=== What is needed ===
One line at a time, check the entries below for the word "grazes", and copy each line that has it.

=== Entries provided ===

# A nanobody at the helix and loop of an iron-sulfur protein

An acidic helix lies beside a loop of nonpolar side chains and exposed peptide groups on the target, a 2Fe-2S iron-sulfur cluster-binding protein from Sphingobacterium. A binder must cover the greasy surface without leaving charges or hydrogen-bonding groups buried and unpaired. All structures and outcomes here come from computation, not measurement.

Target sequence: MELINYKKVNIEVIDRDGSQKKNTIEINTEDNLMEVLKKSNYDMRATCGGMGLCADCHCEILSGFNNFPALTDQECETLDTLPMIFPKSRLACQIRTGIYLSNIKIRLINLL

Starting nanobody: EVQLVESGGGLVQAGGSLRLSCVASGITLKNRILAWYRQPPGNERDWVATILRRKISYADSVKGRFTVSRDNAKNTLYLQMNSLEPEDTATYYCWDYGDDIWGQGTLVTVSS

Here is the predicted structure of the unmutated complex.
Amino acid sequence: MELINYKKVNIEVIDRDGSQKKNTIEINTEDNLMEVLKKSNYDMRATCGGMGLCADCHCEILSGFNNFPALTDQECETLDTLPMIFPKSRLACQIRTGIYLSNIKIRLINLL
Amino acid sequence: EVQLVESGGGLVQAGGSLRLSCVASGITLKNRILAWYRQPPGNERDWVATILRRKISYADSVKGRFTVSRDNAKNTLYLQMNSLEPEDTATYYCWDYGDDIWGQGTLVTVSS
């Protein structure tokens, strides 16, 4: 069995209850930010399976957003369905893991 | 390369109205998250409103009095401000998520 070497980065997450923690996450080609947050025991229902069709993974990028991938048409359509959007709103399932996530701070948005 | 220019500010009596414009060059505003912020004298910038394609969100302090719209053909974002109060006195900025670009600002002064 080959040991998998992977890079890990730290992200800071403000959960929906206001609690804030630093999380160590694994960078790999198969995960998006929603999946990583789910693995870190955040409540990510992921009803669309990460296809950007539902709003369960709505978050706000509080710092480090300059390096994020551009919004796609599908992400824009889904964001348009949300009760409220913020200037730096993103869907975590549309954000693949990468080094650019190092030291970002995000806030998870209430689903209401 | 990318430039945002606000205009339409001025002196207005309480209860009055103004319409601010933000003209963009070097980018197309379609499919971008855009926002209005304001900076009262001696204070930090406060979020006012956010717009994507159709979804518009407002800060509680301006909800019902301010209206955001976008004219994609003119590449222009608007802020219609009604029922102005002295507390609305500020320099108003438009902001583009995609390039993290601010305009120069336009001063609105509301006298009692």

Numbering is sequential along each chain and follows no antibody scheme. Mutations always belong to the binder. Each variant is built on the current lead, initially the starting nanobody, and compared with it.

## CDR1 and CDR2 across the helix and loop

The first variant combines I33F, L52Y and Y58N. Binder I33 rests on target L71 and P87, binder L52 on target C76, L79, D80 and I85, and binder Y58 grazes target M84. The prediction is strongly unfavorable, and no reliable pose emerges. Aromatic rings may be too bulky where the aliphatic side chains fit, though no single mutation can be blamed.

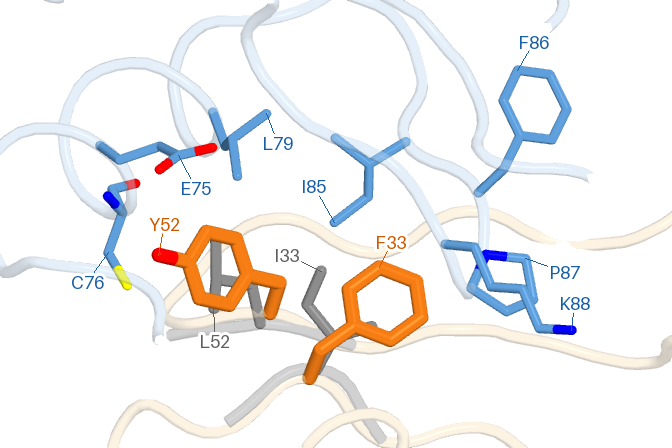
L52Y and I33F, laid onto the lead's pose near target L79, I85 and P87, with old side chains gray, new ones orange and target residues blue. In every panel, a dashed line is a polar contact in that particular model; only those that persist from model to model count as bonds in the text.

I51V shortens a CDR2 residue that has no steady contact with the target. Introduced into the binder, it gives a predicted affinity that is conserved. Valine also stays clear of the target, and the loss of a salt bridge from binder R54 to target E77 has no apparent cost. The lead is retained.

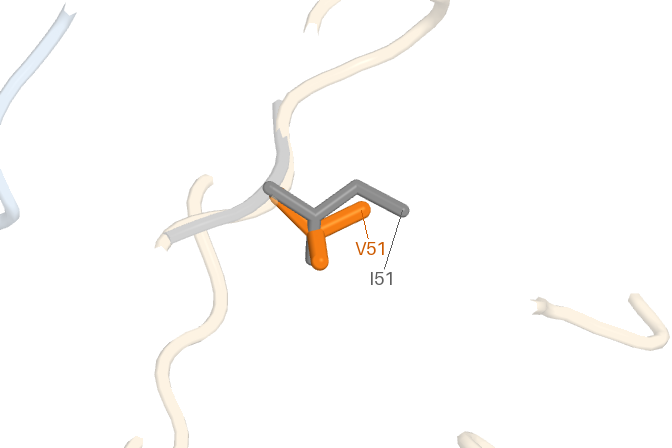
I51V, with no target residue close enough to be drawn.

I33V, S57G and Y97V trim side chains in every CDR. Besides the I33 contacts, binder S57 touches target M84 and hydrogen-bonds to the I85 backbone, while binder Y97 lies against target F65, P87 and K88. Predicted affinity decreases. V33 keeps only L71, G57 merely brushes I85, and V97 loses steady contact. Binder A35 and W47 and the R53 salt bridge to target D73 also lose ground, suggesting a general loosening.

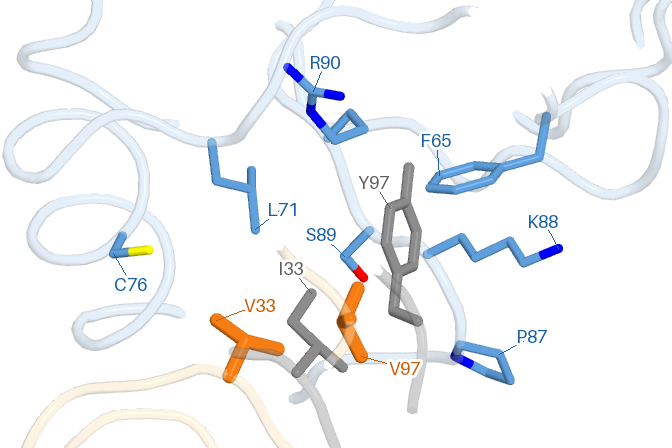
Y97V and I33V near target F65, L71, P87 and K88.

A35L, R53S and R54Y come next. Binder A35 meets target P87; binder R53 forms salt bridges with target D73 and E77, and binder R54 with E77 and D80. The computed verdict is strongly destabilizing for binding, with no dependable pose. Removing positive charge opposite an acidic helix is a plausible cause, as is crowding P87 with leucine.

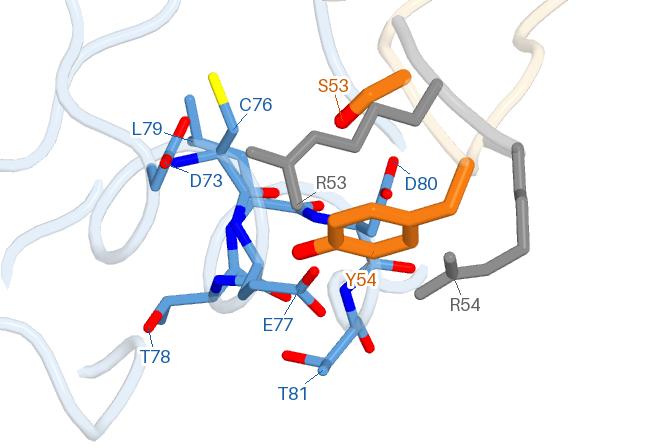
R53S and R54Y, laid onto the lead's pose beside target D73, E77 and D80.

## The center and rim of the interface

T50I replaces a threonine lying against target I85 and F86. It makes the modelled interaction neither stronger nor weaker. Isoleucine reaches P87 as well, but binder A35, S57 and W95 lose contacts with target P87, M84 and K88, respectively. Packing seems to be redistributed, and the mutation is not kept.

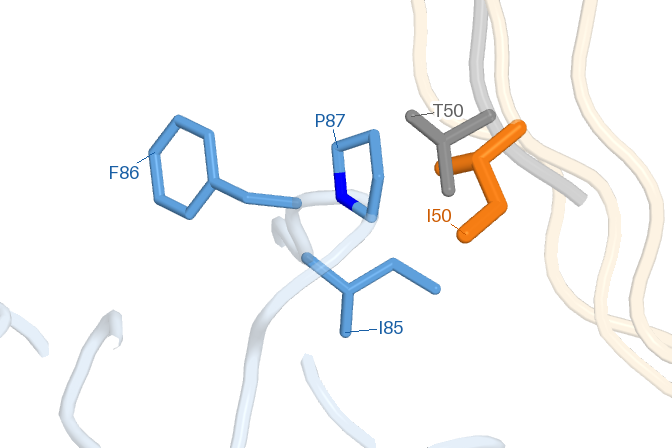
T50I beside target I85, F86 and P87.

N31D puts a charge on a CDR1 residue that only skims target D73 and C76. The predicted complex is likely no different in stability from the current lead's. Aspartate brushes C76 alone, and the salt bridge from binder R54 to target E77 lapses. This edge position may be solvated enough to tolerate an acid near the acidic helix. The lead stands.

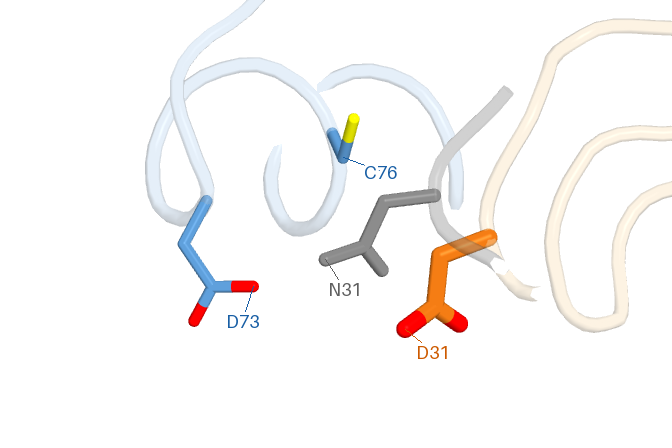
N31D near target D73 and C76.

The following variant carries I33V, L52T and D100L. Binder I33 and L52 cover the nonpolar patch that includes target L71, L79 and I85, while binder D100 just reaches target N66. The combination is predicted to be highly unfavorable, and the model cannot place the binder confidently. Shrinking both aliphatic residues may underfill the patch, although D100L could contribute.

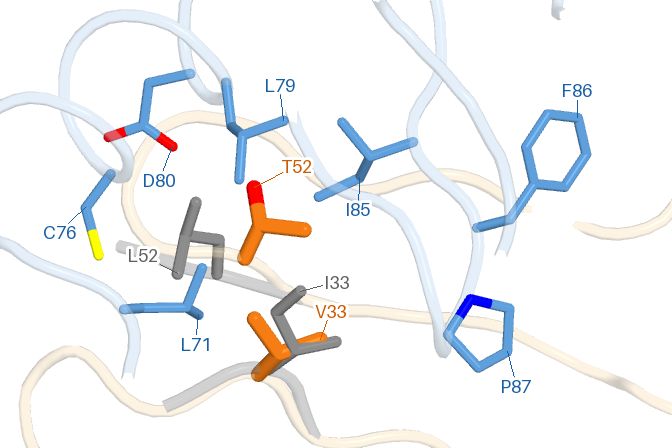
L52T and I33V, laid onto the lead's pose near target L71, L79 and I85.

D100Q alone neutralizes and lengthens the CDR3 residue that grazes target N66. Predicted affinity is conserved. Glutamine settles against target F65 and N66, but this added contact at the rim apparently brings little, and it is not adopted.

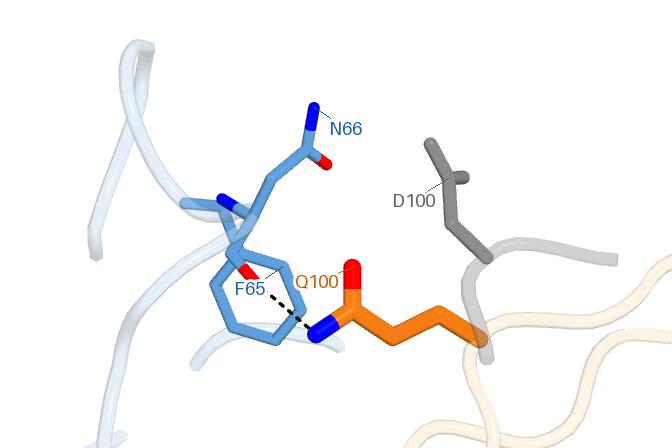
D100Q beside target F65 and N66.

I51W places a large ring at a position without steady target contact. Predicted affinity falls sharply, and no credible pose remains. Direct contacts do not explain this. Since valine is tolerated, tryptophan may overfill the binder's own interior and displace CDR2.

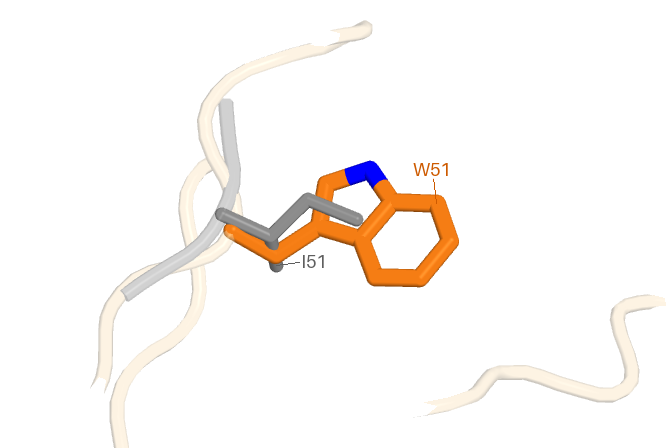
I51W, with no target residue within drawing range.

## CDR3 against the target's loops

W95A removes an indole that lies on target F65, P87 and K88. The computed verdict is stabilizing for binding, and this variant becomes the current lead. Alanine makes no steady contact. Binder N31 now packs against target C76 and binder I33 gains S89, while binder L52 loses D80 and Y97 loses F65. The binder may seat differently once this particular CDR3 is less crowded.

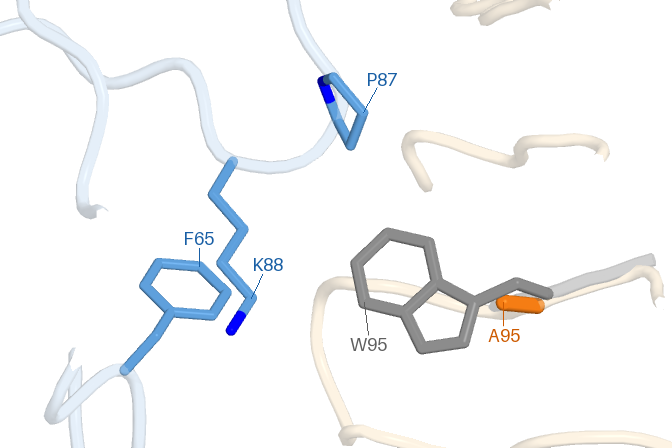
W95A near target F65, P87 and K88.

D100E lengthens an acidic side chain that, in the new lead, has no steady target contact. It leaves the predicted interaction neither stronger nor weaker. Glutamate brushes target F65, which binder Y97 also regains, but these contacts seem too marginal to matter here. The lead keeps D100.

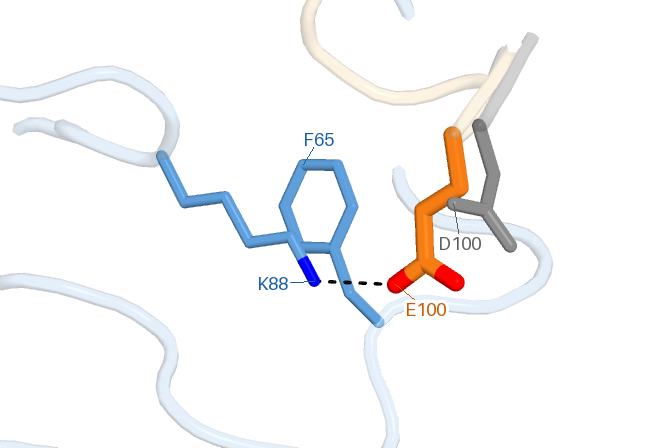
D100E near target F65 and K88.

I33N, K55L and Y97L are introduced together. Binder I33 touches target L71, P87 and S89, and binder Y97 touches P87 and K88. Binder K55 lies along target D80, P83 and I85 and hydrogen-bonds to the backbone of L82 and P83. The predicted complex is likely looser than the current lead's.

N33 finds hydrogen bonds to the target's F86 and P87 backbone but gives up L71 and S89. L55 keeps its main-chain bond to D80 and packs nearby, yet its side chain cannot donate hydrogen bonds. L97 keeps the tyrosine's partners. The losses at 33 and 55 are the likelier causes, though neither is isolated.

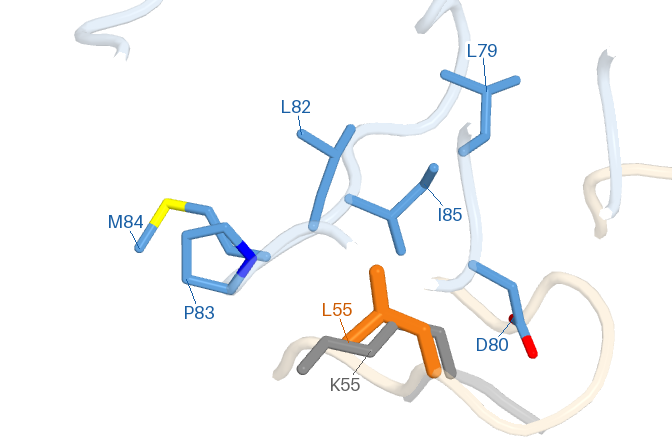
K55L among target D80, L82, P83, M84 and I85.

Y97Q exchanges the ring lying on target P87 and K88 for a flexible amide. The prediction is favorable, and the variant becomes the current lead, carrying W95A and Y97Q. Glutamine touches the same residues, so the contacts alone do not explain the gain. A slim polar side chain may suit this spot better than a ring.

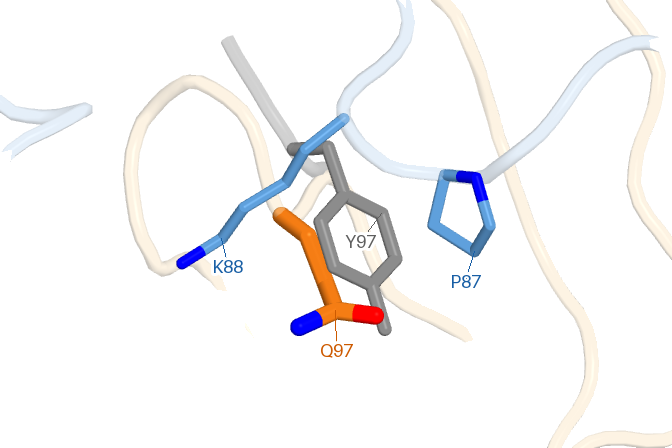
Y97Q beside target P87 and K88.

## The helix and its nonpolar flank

=== Your response ===
The first variant combines I33F, L52Y and Y58N. Binder I33 rests on target L71 and P87, binder L52 on target C76, L79, D80 and I85, and binder Y58 grazes target M84. The prediction is strongly unfavorable, and no reliable pose emerges. Aromatic rings may be too bulky where the aliphatic side chains fit, though no single mutation can be blamed.
D100Q alone neutralizes and lengthens the CDR3 residue that grazes target N66. Predicted affinity is conserved. Glutamine settles against target F65 and N66, but this added contact at the rim apparently brings little, and it is not adopted.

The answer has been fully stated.